Der Erzgräberweg ist einer der Saar-Lor-Lux-Kulturwanderwege und führt zu den Zeugnissen der vorindustriellen Erzverhüttung in Schmelz. Startpunkt ist der Wanderparkplatz „Dreihausen" (Ambetstraße). Der Weg führt entlang des Sollbaches zu den aufgelassenen Erzgruben, die aufgrund ihrer Größe das Ausmaß der Abbautätigkeit erkennen lassen.

Der St. Wendler Fruchtmarkt befindet sich im Innenstadtbereich der Kreistadt St. Wendel. Er ist im Vorhof der Basilika gelegen. Verwinkelte Gassen und historische Gebäude sind typisch.

Der Gänseweg bietet neben der einmaligen Natur auch Einblicke in die vielfältige Kulturgeschichte des Bliesgaus.

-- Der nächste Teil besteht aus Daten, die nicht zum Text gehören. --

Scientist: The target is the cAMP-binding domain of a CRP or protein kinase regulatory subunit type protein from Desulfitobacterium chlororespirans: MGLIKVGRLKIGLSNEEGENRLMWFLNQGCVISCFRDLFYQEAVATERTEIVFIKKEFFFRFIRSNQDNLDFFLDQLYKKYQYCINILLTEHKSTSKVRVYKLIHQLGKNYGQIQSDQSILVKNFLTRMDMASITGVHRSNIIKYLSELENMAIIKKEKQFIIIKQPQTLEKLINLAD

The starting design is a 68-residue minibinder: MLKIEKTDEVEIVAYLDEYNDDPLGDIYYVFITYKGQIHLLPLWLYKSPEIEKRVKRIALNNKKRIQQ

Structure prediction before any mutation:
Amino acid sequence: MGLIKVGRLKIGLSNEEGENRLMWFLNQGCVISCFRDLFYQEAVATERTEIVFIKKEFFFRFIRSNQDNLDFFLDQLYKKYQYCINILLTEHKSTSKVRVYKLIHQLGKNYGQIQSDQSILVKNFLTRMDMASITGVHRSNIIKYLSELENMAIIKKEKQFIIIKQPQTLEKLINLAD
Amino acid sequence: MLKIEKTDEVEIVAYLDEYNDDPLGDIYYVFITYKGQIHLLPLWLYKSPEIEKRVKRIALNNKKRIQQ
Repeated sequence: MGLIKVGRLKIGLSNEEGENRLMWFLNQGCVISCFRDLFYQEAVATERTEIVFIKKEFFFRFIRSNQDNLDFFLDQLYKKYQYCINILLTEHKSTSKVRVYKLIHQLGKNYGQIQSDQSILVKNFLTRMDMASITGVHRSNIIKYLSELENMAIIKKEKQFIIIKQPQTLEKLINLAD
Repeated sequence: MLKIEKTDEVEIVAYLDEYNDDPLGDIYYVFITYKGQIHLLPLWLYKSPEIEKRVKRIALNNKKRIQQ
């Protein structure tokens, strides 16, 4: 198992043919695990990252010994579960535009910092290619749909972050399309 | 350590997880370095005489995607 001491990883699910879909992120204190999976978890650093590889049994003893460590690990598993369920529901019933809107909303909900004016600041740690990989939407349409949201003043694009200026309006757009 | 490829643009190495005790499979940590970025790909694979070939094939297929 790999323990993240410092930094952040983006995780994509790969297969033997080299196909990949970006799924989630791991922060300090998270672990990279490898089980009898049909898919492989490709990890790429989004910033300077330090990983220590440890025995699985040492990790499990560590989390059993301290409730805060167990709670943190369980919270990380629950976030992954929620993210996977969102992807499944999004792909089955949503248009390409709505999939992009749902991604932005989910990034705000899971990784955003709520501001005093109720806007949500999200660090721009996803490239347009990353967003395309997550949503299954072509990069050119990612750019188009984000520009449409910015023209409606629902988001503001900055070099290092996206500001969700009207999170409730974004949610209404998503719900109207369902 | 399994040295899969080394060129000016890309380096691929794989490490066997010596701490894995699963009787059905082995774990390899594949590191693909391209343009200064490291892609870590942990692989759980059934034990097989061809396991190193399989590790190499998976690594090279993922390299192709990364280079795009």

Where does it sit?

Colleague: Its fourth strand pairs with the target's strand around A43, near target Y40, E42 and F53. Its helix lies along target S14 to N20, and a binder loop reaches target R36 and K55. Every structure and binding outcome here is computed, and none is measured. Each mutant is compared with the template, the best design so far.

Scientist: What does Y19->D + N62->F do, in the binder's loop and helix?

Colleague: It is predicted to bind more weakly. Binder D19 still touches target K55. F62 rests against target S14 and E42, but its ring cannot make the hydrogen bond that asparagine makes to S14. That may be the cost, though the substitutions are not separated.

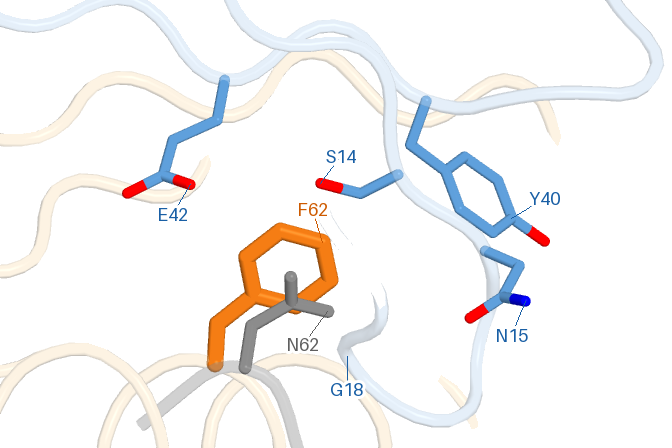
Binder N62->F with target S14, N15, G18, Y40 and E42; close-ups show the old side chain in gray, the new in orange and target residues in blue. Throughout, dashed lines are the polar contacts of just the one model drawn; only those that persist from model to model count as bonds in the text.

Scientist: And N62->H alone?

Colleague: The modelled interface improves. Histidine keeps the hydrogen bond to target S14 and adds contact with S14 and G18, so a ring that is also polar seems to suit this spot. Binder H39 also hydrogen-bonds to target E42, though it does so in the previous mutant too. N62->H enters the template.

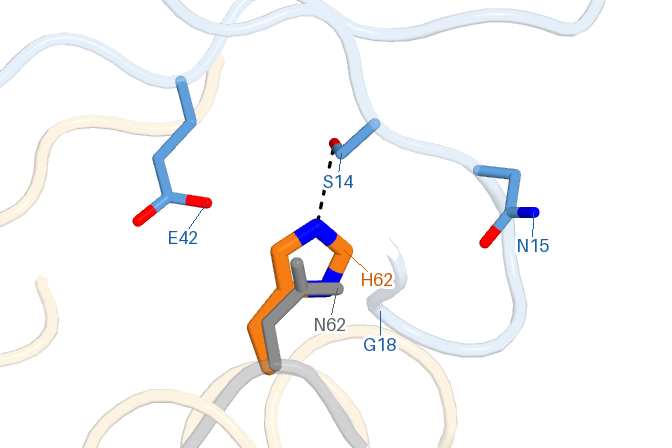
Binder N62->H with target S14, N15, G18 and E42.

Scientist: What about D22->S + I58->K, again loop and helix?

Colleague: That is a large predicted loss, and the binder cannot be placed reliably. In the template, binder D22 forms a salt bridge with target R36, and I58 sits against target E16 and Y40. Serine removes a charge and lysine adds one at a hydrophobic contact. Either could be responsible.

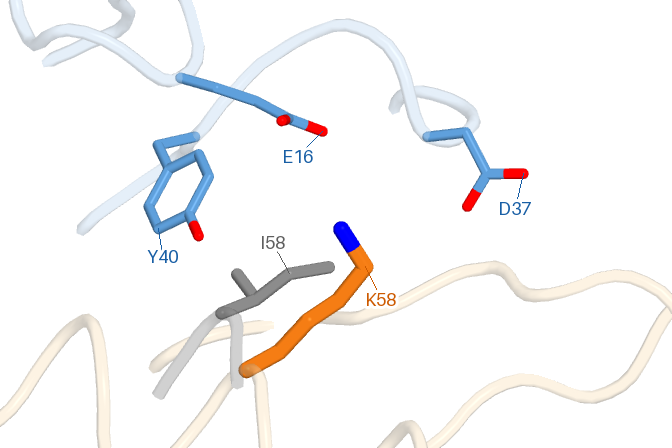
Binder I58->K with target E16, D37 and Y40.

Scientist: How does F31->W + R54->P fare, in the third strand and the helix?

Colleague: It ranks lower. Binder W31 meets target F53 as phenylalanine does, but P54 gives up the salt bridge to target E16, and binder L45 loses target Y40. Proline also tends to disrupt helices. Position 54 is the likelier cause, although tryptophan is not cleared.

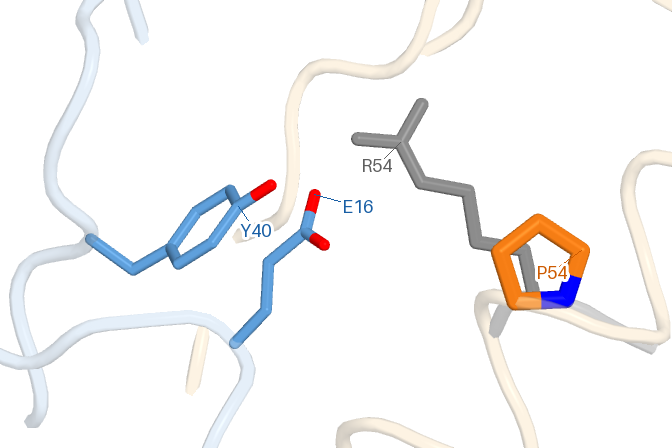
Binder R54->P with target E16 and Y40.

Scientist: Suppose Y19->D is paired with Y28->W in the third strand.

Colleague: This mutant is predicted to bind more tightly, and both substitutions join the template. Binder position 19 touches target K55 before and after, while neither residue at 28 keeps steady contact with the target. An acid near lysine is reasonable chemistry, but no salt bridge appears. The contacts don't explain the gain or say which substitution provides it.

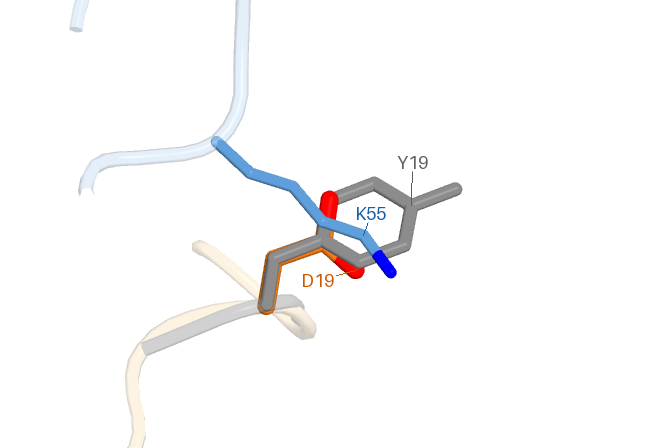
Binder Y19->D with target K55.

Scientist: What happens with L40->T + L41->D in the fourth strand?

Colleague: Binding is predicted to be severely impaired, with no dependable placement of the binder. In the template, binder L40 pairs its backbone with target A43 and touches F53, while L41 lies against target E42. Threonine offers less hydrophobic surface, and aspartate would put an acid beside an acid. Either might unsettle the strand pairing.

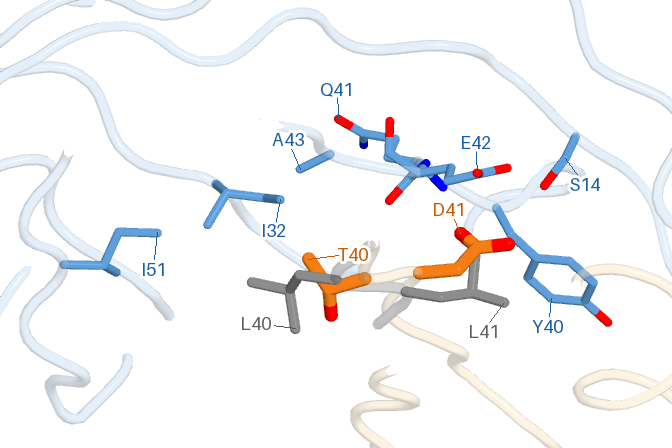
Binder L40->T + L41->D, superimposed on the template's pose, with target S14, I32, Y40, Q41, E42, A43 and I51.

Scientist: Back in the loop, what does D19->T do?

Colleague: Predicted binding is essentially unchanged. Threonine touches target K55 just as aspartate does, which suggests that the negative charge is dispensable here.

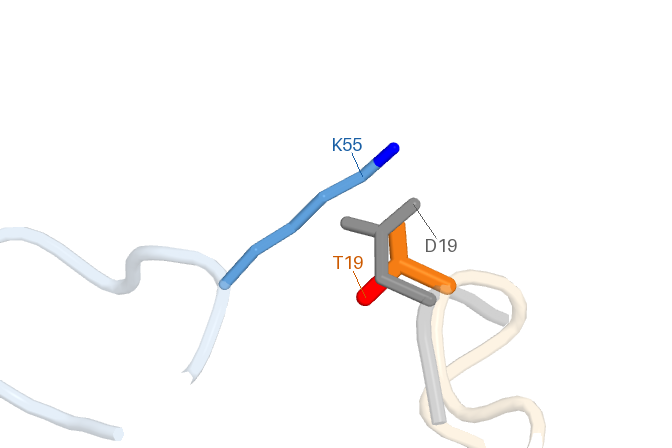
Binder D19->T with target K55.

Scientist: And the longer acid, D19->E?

Die Geisterbrücke befindet sich in der Nähe des Saarbrücker Stadtteils St. Arnual und führt über die Saar.

Die Guldenschlucht ist ein imposantes Kerbtal mit einem kleinen Bächlein und mächtigen Felsblöcken aus Buntsandstein. Durch die Schlucht führt der Saar-Mosel-Wanderweg über zahlreiche kleine Brückchen und Treppen vom Saarland nach Rheinland-Pfalz. Der Schluchtwald besteht überwiegend aus Buchen. In der Guldenschlucht leben auch Feuersalamander.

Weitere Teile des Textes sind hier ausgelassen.